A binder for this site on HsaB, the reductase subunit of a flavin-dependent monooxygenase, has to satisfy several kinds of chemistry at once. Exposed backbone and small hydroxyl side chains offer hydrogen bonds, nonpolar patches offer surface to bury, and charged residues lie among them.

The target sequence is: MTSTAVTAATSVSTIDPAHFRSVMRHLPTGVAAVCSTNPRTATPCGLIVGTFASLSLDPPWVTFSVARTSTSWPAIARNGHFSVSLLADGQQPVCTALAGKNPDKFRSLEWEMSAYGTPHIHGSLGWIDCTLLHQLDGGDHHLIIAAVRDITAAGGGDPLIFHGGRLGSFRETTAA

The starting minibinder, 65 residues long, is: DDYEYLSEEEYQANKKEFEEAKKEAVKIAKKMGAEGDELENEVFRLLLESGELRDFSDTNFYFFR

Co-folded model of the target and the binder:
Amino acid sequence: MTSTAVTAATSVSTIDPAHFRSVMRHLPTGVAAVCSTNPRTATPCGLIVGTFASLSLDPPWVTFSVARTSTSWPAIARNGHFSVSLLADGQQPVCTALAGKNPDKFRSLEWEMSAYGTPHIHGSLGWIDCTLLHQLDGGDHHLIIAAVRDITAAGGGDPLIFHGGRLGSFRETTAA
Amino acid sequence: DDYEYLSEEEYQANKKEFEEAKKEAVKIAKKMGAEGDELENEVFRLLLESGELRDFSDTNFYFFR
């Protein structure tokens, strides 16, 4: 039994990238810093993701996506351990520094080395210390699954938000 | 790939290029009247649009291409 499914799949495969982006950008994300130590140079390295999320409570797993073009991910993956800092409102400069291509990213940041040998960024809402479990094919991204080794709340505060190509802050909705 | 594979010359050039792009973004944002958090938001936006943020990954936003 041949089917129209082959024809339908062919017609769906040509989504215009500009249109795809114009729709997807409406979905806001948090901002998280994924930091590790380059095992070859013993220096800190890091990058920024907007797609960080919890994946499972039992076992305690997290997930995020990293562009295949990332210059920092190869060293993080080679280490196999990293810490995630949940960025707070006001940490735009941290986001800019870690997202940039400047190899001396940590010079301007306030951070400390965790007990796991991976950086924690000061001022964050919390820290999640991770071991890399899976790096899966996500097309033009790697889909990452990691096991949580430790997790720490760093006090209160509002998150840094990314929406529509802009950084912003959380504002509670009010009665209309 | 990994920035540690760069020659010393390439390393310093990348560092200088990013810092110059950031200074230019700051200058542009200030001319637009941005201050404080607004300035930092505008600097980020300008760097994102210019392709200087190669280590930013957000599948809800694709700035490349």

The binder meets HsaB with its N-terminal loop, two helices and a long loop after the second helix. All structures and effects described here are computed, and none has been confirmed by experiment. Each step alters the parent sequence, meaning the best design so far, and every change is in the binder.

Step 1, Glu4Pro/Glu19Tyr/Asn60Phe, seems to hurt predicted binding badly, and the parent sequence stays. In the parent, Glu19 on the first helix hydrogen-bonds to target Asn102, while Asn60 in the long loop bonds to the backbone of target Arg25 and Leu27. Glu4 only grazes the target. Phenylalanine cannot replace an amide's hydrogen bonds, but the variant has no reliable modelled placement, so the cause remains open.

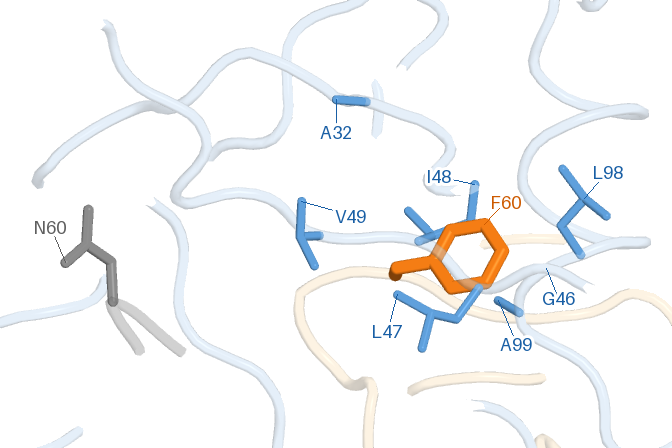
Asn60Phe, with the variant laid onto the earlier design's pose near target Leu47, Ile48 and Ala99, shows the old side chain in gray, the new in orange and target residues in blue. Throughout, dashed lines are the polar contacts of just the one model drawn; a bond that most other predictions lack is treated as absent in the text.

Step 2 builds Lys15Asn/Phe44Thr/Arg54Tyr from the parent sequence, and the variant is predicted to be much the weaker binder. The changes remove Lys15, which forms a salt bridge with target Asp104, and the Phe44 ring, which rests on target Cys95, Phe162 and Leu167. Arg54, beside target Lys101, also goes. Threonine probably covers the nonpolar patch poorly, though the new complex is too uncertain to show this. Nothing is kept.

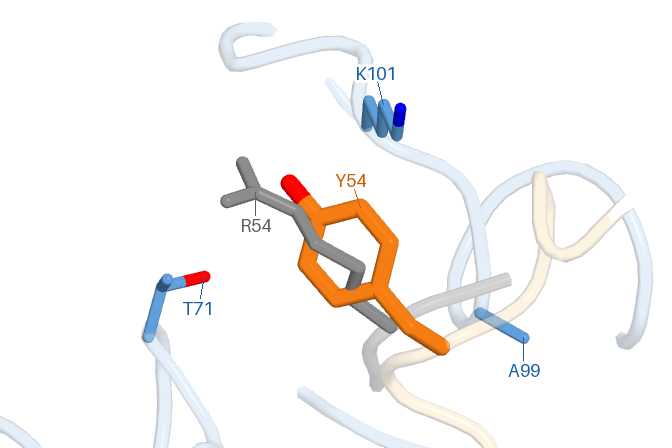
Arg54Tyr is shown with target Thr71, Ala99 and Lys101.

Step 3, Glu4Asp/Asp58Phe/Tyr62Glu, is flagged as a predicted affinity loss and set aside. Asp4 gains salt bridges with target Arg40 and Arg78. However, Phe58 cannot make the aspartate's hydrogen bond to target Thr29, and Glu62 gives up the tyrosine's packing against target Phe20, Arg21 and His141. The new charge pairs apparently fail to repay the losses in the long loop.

= = = = =

# [Try it]
Return the whole of the material above exactly, with no picture carried over.

# [Solution below]
A binder for this site on HsaB, the reductase subunit of a flavin-dependent monooxygenase, has to satisfy several kinds of chemistry at once. Exposed backbone and small hydroxyl side chains offer hydrogen bonds, nonpolar patches offer surface to bury, and charged residues lie among them.

The target sequence is: MTSTAVTAATSVSTIDPAHFRSVMRHLPTGVAAVCSTNPRTATPCGLIVGTFASLSLDPPWVTFSVARTSTSWPAIARNGHFSVSLLADGQQPVCTALAGKNPDKFRSLEWEMSAYGTPHIHGSLGWIDCTLLHQLDGGDHHLIIAAVRDITAAGGGDPLIFHGGRLGSFRETTAA

The starting minibinder, 65 residues long, is: DDYEYLSEEEYQANKKEFEEAKKEAVKIAKKMGAEGDELENEVFRLLLESGELRDFSDTNFYFFR

Co-folded model of the target and the binder:
Amino acid sequence: MTSTAVTAATSVSTIDPAHFRSVMRHLPTGVAAVCSTNPRTATPCGLIVGTFASLSLDPPWVTFSVARTSTSWPAIARNGHFSVSLLADGQQPVCTALAGKNPDKFRSLEWEMSAYGTPHIHGSLGWIDCTLLHQLDGGDHHLIIAAVRDITAAGGGDPLIFHGGRLGSFRETTAA
Amino acid sequence: DDYEYLSEEEYQANKKEFEEAKKEAVKIAKKMGAEGDELENEVFRLLLESGELRDFSDTNFYFFR
């Protein structure tokens, strides 16, 4: 039994990238810093993701996506351990520094080395210390699954938000 | 790939290029009247649009291409 499914799949495969982006950008994300130590140079390295999320409570797993073009991910993956800092409102400069291509990213940041040998960024809402479990094919991204080794709340505060190509802050909705 | 594979010359050039792009973004944002958090938001936006943020990954936003 041949089917129209082959024809339908062919017609769906040509989504215009500009249109795809114009729709997807409406979905806001948090901002998280994924930091590790380059095992070859013993220096800190890091990058920024907007797609960080919890994946499972039992076992305690997290997930995020990293562009295949990332210059920092190869060293993080080679280490196999990293810490995630949940960025707070006001940490735009941290986001800019870690997202940039400047190899001396940590010079301007306030951070400390965790007990796991991976950086924690000061001022964050919390820290999640991770071991890399899976790096899966996500097309033009790697889909990452990691096991949580430790997790720490760093006090209160509002998150840094990314929406529509802009950084912003959380504002509670009010009665209309 | 990994920035540690760069020659010393390439390393310093990348560092200088990013810092110059950031200074230019700051200058542009200030001319637009941005201050404080607004300035930092505008600097980020300008760097994102210019392709200087190669280590930013957000599948809800694709700035490349």

The binder meets HsaB with its N-terminal loop, two helices and a long loop after the second helix. All structures and effects described here are computed, and none has been confirmed by experiment. Each step alters the parent sequence, meaning the best design so far, and every change is in the binder.

Step 1, Glu4Pro/Glu19Tyr/Asn60Phe, seems to hurt predicted binding badly, and the parent sequence stays. In the parent, Glu19 on the first helix hydrogen-bonds to target Asn102, while Asn60 in the long loop bonds to the backbone of target Arg25 and Leu27. Glu4 only grazes the target. Phenylalanine cannot replace an amide's hydrogen bonds, but the variant has no reliable modelled placement, so the cause remains open.

Asn60Phe, with the variant laid onto the earlier design's pose near target Leu47, Ile48 and Ala99, shows the old side chain in gray, the new in orange and target residues in blue. Throughout, dashed lines are the polar contacts of just the one model drawn; a bond that most other predictions lack is treated as absent in the text.

Step 2 builds Lys15Asn/Phe44Thr/Arg54Tyr from the parent sequence, and the variant is predicted to be much the weaker binder. The changes remove Lys15, which forms a salt bridge with target Asp104, and the Phe44 ring, which rests on target Cys95, Phe162 and Leu167. Arg54, beside target Lys101, also goes. Threonine probably covers the nonpolar patch poorly, though the new complex is too uncertain to show this. Nothing is kept.

Arg54Tyr is shown with target Thr71, Ala99 and Lys101.

Step 3, Glu4Asp/Asp58Phe/Tyr62Glu, is flagged as a predicted affinity loss and set aside. Asp4 gains salt bridges with target Arg40 and Arg78. However, Phe58 cannot make the aspartate's hydrogen bond to target Thr29, and Glu62 gives up the tyrosine's packing against target Phe20, Arg21 and His141. The new charge pairs apparently fail to repay the losses in the long loop.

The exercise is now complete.